**DATA SHOWN:**
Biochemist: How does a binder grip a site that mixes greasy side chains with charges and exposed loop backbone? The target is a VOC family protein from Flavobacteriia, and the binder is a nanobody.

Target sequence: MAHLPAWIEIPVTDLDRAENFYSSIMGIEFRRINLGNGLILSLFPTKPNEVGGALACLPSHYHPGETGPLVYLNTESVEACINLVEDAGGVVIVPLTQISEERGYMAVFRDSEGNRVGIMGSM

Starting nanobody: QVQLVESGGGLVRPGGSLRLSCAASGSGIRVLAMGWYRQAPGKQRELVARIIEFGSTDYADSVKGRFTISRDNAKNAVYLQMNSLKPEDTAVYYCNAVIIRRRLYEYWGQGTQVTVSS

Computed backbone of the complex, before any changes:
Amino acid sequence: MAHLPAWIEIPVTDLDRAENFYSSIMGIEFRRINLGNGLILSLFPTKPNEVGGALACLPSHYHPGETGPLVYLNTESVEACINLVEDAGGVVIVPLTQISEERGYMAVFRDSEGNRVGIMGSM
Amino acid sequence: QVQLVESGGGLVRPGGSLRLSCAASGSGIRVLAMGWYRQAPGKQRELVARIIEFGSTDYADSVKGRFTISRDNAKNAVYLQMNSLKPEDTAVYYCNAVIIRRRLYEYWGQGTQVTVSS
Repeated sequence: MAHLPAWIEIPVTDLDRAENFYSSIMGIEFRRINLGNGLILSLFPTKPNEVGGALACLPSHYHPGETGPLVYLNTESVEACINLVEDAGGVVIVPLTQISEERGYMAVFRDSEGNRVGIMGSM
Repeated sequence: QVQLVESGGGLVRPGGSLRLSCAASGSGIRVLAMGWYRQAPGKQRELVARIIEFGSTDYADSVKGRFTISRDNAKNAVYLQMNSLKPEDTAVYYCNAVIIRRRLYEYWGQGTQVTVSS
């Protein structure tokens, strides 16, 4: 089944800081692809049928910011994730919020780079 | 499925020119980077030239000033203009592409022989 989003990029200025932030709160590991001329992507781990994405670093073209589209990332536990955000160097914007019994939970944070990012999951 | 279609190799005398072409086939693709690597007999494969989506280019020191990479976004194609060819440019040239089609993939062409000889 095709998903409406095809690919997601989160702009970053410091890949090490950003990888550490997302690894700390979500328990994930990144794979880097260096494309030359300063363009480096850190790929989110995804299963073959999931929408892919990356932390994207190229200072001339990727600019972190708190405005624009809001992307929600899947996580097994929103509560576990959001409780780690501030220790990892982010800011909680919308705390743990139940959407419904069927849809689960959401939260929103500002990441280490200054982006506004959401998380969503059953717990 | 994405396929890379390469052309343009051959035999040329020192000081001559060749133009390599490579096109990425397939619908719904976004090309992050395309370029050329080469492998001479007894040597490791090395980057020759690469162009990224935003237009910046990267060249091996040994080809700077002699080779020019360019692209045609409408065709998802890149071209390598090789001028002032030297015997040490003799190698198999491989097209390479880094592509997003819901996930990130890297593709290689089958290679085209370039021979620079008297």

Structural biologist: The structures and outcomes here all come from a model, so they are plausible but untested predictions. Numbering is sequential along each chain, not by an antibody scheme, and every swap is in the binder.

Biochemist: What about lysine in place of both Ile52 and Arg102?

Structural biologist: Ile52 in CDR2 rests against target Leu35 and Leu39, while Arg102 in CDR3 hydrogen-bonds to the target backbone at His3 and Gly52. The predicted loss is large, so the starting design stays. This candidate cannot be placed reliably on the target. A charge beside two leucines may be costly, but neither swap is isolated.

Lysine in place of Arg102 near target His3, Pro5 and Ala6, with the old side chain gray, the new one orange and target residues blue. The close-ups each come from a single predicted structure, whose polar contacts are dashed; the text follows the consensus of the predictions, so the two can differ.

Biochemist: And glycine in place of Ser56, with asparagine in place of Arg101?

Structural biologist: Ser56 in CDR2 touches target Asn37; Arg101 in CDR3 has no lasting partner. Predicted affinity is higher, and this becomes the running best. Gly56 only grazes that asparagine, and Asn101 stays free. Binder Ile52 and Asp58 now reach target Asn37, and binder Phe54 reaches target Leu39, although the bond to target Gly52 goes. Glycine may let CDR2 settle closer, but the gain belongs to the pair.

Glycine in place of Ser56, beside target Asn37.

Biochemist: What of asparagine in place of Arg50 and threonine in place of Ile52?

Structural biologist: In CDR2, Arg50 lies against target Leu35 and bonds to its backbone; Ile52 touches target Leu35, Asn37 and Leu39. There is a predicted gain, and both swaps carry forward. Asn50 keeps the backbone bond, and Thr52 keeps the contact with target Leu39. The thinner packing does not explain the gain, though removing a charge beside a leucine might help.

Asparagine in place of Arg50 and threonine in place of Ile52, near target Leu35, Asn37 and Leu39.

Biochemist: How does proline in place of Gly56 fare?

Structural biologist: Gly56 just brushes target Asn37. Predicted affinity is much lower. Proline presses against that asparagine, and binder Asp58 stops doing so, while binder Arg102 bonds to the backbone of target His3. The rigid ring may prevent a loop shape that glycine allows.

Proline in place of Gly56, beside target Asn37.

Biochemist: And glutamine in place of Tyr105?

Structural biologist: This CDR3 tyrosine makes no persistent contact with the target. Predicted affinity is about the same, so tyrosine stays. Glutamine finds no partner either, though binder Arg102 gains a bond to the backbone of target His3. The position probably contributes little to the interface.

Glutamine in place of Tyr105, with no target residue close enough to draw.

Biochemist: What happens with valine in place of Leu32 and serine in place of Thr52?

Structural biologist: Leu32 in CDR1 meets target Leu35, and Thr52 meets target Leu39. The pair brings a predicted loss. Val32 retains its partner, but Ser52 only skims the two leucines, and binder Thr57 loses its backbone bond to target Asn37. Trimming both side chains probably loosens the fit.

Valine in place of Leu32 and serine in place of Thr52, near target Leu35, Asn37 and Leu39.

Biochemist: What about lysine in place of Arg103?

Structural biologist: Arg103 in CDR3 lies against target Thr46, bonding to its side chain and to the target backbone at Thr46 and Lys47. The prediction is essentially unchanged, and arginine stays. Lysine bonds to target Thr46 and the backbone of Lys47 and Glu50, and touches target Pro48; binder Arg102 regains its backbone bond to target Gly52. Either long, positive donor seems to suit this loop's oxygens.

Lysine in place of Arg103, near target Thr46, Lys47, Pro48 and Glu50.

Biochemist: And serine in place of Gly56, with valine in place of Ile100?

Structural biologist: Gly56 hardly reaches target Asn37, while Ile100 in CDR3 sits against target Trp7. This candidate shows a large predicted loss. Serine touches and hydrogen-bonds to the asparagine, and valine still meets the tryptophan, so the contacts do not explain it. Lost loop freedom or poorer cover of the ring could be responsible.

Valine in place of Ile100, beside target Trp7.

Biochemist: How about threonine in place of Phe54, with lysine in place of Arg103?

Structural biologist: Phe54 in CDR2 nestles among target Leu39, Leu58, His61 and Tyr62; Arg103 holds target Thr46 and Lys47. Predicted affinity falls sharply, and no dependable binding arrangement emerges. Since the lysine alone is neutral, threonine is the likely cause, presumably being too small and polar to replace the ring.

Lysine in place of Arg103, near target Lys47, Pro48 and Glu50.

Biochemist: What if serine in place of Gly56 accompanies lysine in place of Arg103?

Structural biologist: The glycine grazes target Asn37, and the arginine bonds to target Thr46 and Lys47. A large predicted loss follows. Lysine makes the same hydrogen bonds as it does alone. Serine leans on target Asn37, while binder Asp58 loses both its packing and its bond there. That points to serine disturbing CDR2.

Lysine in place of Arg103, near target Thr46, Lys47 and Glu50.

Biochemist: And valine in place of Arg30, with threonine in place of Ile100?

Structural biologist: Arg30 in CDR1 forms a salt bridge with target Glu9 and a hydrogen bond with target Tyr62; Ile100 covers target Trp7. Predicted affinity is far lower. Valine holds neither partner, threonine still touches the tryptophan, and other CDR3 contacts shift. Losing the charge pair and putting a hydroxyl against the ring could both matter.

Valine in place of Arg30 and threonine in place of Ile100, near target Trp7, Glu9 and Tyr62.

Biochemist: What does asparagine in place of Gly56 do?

**WHAT THIS TASK INVOLVES:**
Pick every line of the data that includes the string "loop".

**TASK RESPONSE:**
Biochemist: How does a binder grip a site that mixes greasy side chains with charges and exposed loop backbone? The target is a VOC family protein from Flavobacteriia, and the binder is a nanobody.
Structural biologist: Gly56 just brushes target Asn37. Predicted affinity is much lower. Proline presses against that asparagine, and binder Asp58 stops doing so, while binder Arg102 bonds to the backbone of target His3. The rigid ring may prevent a loop shape that glycine allows.
Structural biologist: Arg103 in CDR3 lies against target Thr46, bonding to its side chain and to the target backbone at Thr46 and Lys47. The prediction is essentially unchanged, and arginine stays. Lysine bonds to target Thr46 and the backbone of Lys47 and Glu50, and touches target Pro48; binder Arg102 regains its backbone bond to target Gly52. Either long, positive donor seems to suit this loop's oxygens.
Structural biologist: Gly56 hardly reaches target Asn37, while Ile100 in CDR3 sits against target Trp7. This candidate shows a large predicted loss. Serine touches and hydrogen-bonds to the asparagine, and valine still meets the tryptophan, so the contacts do not explain it. Lost loop freedom or poorer cover of the ring could be responsible.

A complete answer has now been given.